Defining the function f(i) as returning the position that the ith object goes to under a given permutation (i.e. f(i) = a_i), a cyclic permutation is one for which f^(m)(i) = i is true for all i iff m is a multiple of n. In other words, a cyclic permutation is one in which the object at p₁ is taken to position p₂, the object at p₂ is taken to position p₃ and so on, with the object at p_n being taken to the position p₁. These permutations form a subset of size (n-1)!.

Sandra Sattolo (Information Processing Letters, 22, 1986, 315-317) showed that a modified Fisher-Yates shuffle, can also generate random unbiased cyclic permutations. In short, replacing the range 1,...,m by 1,...,m-1 in step 2 of the Fisher-Yates shuffle causes the number of cycles in the permutation to decrease by one every time a swap is made. Starting with the identity permutation with n cycles, after n - 1 swaps the remaining random permutation has one cycle (i.e. is cyclic).

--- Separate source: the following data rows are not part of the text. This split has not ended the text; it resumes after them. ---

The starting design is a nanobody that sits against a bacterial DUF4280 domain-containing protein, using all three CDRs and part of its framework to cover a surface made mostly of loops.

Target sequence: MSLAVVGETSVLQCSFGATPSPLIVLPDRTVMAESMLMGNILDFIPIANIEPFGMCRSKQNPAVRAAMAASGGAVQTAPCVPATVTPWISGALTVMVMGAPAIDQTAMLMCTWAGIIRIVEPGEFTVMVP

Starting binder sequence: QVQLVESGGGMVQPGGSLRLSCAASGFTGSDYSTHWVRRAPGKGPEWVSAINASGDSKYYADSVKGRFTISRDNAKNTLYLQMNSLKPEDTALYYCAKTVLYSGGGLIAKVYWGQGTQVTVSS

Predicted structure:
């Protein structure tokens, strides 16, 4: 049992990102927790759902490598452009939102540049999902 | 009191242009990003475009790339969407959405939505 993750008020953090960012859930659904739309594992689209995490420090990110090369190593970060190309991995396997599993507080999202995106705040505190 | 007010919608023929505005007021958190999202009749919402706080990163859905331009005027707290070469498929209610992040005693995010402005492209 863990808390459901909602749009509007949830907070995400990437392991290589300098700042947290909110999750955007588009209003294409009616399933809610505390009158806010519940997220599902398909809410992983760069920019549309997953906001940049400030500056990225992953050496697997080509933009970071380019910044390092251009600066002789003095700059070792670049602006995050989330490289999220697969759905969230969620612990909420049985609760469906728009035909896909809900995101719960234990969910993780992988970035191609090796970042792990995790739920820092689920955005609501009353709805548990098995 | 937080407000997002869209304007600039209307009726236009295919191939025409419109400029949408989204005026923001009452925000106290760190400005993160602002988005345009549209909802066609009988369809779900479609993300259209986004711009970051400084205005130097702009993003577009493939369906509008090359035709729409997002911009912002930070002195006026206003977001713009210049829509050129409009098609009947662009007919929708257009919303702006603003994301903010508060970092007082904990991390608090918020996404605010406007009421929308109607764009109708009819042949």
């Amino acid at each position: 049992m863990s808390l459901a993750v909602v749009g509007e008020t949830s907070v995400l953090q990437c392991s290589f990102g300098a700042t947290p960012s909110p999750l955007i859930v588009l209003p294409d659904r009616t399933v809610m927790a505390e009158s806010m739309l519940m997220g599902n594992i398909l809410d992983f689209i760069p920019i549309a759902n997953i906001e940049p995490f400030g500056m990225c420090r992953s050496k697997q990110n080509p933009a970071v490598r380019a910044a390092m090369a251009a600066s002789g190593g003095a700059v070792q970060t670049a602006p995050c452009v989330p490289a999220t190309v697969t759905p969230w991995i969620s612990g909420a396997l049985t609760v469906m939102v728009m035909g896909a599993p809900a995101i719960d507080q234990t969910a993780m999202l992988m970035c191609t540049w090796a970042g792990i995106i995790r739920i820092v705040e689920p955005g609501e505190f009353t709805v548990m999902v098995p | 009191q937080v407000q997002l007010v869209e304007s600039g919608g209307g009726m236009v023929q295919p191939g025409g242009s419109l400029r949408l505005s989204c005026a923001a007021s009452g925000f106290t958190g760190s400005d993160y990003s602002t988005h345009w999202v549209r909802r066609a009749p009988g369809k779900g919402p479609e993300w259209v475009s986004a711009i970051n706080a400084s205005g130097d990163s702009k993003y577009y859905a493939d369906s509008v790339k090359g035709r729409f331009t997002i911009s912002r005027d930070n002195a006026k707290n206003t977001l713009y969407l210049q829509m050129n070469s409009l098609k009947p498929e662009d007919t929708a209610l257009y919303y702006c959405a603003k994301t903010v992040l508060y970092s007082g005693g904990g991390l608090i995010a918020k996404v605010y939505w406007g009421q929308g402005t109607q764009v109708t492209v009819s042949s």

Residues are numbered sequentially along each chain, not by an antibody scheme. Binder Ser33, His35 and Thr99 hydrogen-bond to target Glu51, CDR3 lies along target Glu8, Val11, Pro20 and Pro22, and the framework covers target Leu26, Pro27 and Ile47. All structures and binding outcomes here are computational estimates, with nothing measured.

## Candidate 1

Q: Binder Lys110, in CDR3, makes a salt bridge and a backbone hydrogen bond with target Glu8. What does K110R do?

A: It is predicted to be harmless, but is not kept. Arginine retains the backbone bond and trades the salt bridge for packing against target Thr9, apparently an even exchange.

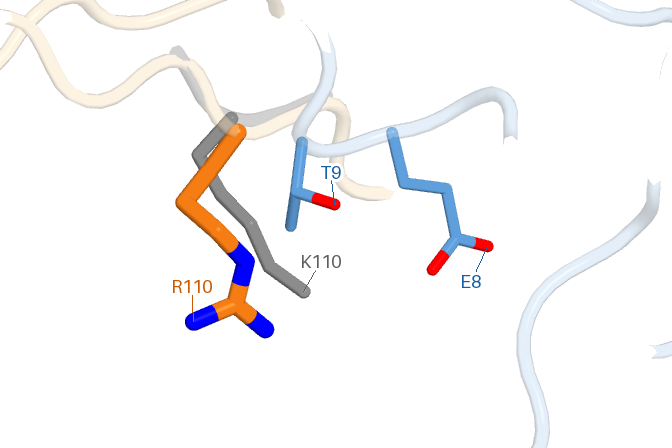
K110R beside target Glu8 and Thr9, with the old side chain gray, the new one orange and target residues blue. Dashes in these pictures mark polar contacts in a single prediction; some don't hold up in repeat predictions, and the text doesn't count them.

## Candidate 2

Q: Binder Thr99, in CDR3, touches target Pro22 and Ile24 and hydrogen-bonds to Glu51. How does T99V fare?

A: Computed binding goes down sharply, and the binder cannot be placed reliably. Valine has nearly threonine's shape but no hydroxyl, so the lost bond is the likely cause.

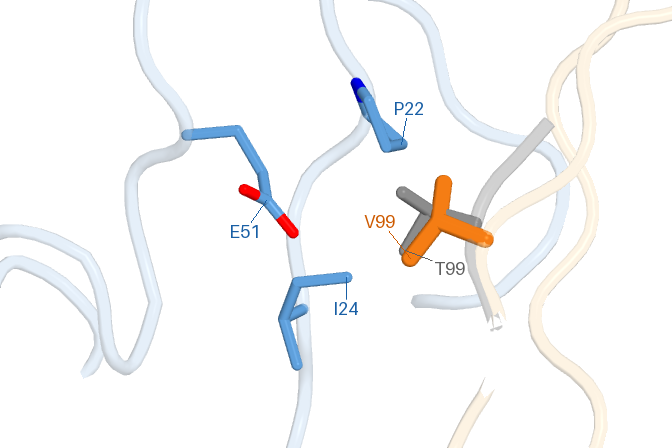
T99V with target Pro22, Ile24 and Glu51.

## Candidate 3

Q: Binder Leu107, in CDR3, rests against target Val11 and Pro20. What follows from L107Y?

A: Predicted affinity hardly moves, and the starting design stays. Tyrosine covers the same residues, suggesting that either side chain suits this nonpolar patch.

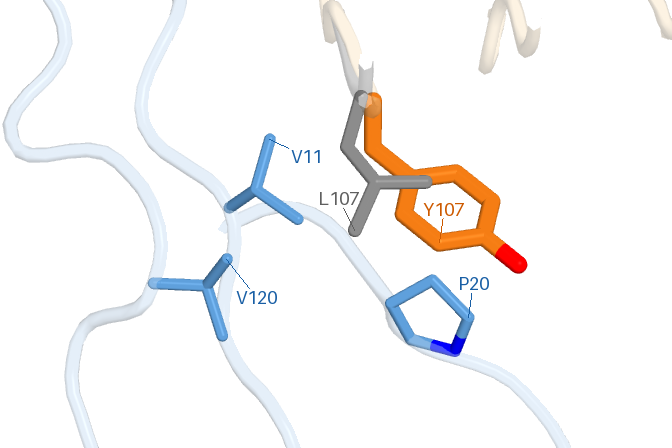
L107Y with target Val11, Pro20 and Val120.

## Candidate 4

Generation of random permutations requires that a certain amount of care is taken in pseudo-random number generation. A pseudo-random number generator (PRNG) cannot generate more distinct sequences than the number of distinct seed values that it can be initialised with. To have a chance of generating all n! permutations, at least this many (and preferably orders of magnitude more) distinct seed values must be possible. For n = 100, n! ≈ 2⁵²⁵, which requires a internal state size (and seed size) of at least 525 bits: this is much larger than the 32-bit internal state of most general-purpose PRNGs.